WORK ORDER
From the entries below, tally the lines with "RelE" in them and reply with that figure only.
____ DATA UNDER STUDY
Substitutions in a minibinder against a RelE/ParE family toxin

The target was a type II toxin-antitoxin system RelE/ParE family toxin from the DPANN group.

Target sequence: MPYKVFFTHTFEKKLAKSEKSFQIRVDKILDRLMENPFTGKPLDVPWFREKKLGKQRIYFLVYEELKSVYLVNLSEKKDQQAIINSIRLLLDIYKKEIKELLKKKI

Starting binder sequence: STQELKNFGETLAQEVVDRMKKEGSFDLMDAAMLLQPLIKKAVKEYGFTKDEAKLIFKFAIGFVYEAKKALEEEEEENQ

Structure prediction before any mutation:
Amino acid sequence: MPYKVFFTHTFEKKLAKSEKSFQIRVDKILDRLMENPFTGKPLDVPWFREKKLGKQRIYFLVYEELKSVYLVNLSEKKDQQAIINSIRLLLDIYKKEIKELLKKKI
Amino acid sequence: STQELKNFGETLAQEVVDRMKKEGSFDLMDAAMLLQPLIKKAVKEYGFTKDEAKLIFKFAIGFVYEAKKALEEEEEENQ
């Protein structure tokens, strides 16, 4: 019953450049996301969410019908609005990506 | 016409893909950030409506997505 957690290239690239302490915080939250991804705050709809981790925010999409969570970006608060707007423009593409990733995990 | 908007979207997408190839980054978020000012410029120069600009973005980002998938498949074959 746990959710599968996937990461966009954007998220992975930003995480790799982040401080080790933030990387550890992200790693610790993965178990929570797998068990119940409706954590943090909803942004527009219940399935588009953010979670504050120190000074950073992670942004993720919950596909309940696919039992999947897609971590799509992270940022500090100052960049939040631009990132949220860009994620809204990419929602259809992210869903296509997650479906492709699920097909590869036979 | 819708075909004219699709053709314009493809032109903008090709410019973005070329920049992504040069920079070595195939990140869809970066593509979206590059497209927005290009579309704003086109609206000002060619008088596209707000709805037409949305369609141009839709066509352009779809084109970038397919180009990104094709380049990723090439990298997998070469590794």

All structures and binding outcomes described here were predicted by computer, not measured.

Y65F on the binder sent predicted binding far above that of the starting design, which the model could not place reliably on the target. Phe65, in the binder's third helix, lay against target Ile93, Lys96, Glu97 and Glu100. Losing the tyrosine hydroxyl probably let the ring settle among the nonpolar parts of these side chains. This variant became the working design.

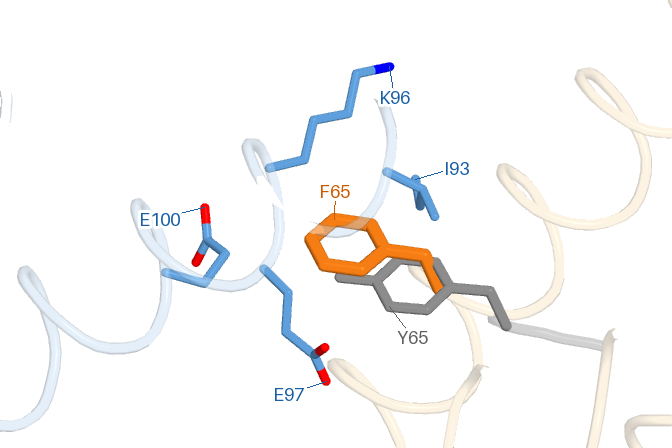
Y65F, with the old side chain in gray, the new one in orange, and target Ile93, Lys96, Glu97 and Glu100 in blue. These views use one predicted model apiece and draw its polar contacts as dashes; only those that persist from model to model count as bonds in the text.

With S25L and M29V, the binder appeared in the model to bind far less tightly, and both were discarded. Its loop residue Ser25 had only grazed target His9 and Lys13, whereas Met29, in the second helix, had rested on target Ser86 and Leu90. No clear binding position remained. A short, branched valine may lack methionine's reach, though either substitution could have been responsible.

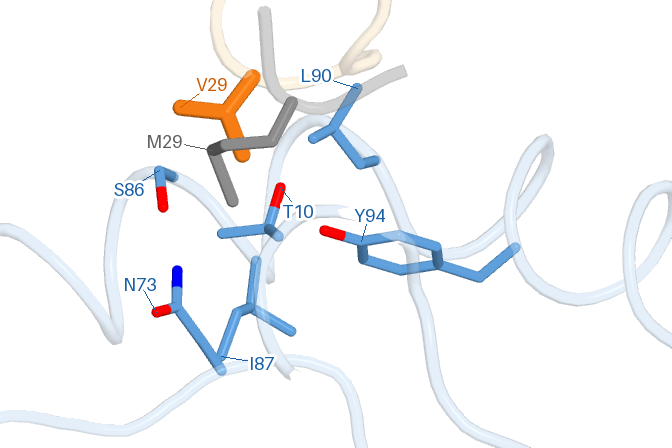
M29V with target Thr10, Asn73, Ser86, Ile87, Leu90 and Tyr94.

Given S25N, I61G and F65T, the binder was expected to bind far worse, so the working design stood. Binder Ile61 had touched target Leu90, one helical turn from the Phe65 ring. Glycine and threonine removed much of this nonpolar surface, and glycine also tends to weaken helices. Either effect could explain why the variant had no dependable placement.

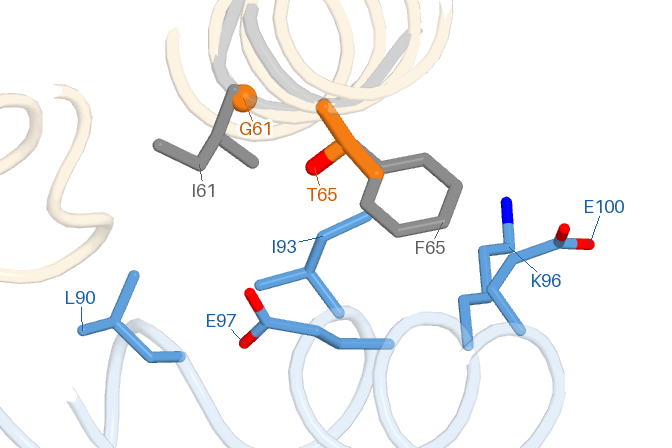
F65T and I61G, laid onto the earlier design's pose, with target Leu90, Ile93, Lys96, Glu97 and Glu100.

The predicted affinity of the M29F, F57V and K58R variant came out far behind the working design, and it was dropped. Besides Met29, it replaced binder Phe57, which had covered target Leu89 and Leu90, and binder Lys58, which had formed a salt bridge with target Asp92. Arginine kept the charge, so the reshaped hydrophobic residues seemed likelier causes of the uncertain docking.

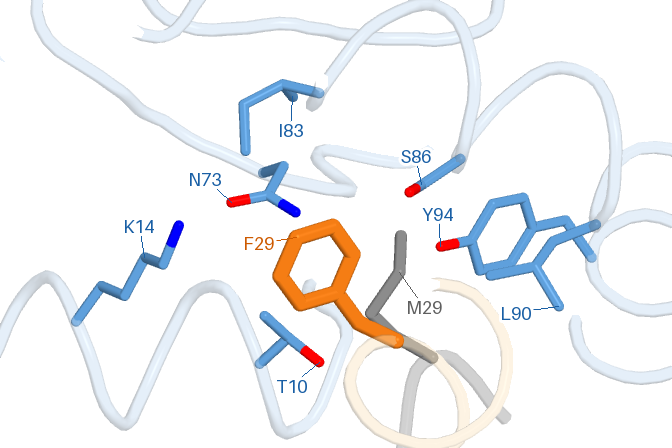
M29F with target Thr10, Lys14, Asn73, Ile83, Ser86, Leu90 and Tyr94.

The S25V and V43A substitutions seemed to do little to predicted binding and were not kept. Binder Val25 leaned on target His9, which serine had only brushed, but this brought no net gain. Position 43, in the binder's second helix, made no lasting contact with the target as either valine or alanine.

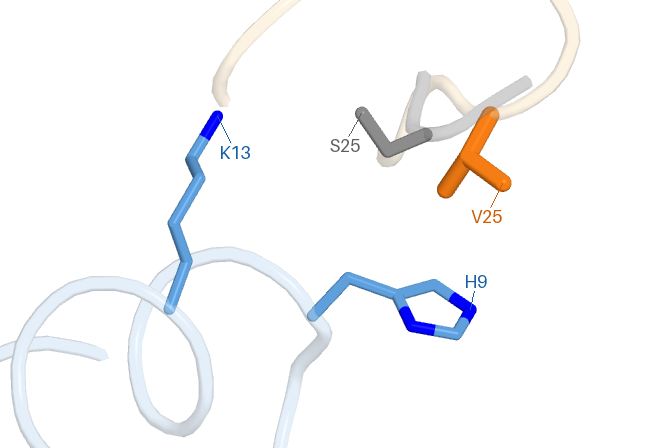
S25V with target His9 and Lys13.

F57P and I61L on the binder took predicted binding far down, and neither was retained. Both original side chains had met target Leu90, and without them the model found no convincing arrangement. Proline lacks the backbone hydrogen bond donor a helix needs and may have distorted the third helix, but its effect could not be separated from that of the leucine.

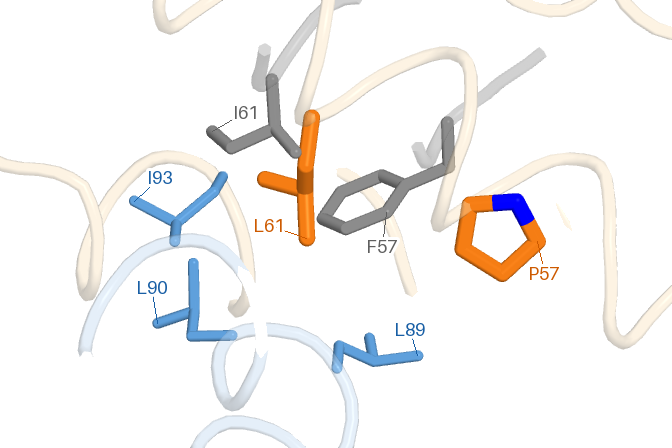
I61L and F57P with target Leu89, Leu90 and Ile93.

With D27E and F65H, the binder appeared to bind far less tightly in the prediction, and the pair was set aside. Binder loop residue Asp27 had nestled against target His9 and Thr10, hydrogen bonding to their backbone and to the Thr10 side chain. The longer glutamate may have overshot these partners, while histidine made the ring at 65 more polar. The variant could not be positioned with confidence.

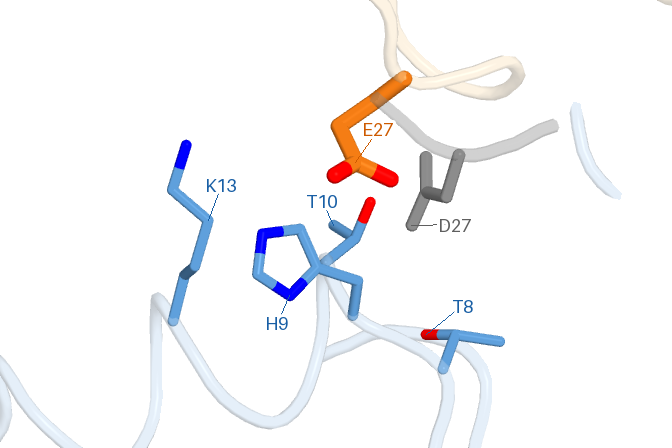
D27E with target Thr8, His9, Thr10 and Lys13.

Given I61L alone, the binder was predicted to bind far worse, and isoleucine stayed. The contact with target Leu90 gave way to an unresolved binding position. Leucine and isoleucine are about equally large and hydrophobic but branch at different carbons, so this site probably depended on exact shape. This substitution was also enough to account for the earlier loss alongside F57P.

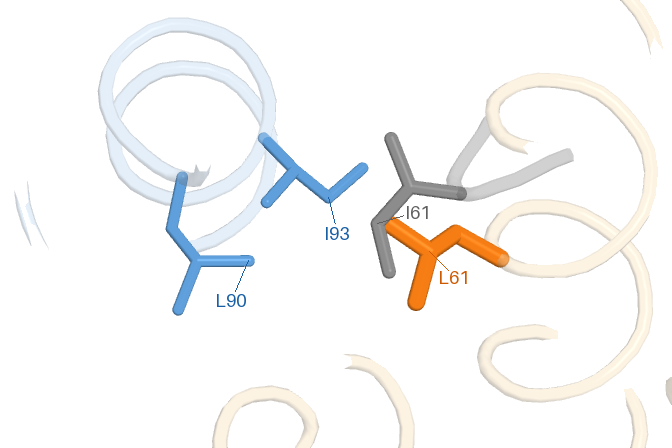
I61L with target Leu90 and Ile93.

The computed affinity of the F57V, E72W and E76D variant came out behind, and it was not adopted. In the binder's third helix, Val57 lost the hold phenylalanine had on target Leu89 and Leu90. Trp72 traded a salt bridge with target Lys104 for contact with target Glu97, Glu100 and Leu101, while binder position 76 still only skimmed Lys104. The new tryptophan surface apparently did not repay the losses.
________
OUTPUT OF THE TASK
2